• Your assignment:
Return each line of the listing that contains the string "QVQLQESGGGLVQAGDSLRLSCTTSGSLSDFAAVGWFRQAPGEEREFGASITSSGSTNYADSVKGRFTISRDNAKNTVYLQMNSLKAEDTAVYYCAAIGRFLFDYDDEYQYWGQGTQVTVSS".

• Data provided:
*** Block opens ***

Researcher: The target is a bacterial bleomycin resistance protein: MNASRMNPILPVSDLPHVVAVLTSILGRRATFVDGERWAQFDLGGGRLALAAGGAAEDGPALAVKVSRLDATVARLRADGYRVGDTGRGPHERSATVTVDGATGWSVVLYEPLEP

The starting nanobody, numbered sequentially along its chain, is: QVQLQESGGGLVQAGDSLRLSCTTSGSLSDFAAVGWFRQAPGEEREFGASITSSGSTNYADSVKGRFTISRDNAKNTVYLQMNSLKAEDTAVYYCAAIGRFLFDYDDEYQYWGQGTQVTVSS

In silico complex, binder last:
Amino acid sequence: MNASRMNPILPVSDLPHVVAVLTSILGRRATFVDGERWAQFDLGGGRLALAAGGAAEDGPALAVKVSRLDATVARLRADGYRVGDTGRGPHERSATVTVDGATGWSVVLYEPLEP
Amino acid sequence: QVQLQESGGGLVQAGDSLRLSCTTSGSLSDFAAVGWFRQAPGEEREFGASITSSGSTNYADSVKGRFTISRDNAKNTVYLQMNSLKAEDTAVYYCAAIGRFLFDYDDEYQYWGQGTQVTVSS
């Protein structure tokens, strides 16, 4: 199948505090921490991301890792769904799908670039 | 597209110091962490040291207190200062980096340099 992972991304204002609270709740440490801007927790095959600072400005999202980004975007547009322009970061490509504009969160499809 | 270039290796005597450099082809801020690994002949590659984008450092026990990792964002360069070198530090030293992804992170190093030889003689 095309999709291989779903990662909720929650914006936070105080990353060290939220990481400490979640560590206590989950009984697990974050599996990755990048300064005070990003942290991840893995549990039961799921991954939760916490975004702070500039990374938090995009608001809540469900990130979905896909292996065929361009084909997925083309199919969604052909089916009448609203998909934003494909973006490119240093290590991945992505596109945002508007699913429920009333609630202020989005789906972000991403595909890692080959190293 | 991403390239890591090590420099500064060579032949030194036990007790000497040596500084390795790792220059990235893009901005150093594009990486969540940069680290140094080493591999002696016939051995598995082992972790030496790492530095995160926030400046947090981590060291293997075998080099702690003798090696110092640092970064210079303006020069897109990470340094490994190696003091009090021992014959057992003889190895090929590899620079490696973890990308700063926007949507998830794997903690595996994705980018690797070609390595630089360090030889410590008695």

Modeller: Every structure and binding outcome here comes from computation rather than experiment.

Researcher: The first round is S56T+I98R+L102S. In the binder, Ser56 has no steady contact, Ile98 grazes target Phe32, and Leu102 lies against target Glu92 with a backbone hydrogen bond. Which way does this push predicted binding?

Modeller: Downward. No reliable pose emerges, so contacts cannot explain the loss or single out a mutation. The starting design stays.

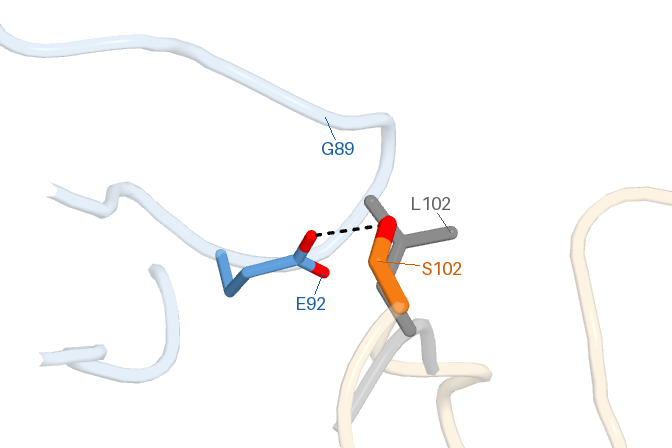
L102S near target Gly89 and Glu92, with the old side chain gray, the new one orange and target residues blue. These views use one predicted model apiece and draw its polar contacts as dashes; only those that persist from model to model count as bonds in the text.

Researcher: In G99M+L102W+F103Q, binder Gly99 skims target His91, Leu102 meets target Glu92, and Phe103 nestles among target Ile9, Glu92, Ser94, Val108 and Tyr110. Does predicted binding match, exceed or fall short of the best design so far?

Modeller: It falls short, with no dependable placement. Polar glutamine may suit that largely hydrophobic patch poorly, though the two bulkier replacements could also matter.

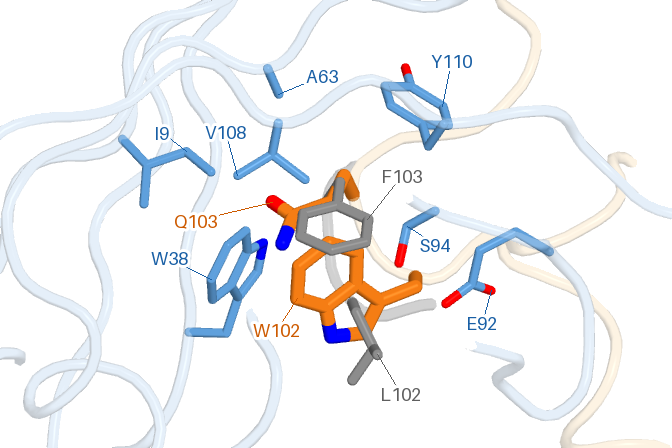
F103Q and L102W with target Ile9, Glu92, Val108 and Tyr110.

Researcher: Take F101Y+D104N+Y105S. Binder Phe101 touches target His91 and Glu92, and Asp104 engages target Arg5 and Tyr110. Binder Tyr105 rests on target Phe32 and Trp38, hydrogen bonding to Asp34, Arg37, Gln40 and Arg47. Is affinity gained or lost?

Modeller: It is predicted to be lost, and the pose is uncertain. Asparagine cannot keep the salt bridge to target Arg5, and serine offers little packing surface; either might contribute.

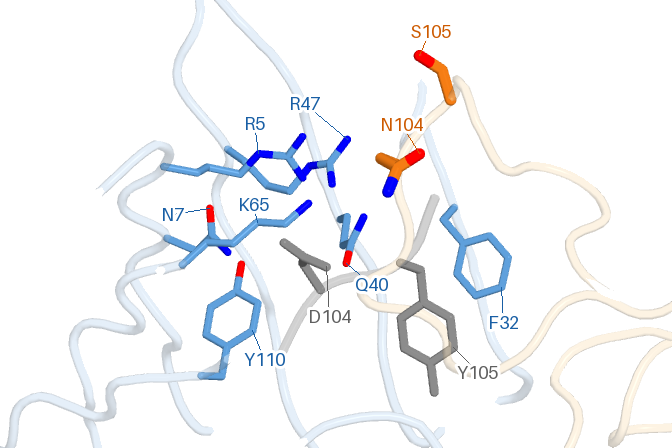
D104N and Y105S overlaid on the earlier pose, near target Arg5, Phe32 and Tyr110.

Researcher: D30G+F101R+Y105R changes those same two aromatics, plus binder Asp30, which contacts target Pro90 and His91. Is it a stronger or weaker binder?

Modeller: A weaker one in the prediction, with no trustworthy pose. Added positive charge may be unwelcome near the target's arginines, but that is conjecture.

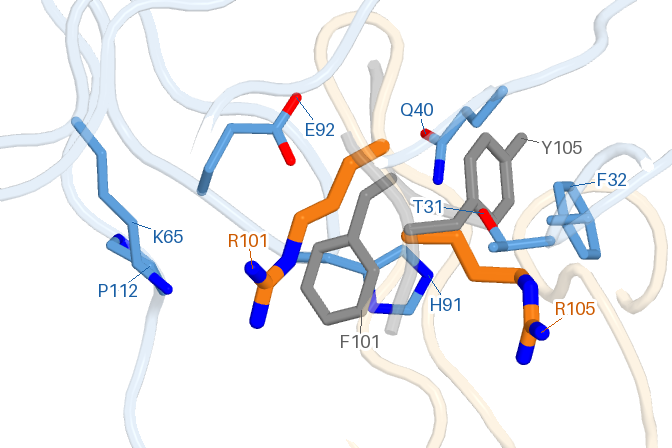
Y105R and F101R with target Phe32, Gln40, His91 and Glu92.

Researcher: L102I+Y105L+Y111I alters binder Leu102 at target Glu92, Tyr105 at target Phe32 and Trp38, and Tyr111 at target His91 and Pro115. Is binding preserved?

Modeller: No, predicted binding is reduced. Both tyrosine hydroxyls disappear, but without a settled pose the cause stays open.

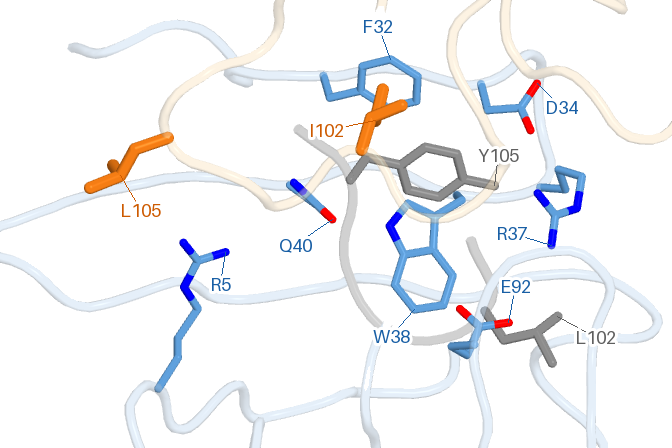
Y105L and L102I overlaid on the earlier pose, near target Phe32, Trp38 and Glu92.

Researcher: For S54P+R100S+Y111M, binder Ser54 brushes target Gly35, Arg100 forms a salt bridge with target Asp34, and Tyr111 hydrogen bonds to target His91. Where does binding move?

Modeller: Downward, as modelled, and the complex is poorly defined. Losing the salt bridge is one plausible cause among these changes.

*** Block closes ***

• Written answer:
The starting nanobody, numbered sequentially along its chain, is: QVQLQESGGGLVQAGDSLRLSCTTSGSLSDFAAVGWFRQAPGEEREFGASITSSGSTNYADSVKGRFTISRDNAKNTVYLQMNSLKAEDTAVYYCAAIGRFLFDYDDEYQYWGQGTQVTVSS
Amino acid sequence: QVQLQESGGGLVQAGDSLRLSCTTSGSLSDFAAVGWFRQAPGEEREFGASITSSGSTNYADSVKGRFTISRDNAKNTVYLQMNSLKAEDTAVYYCAAIGRFLFDYDDEYQYWGQGTQVTVSS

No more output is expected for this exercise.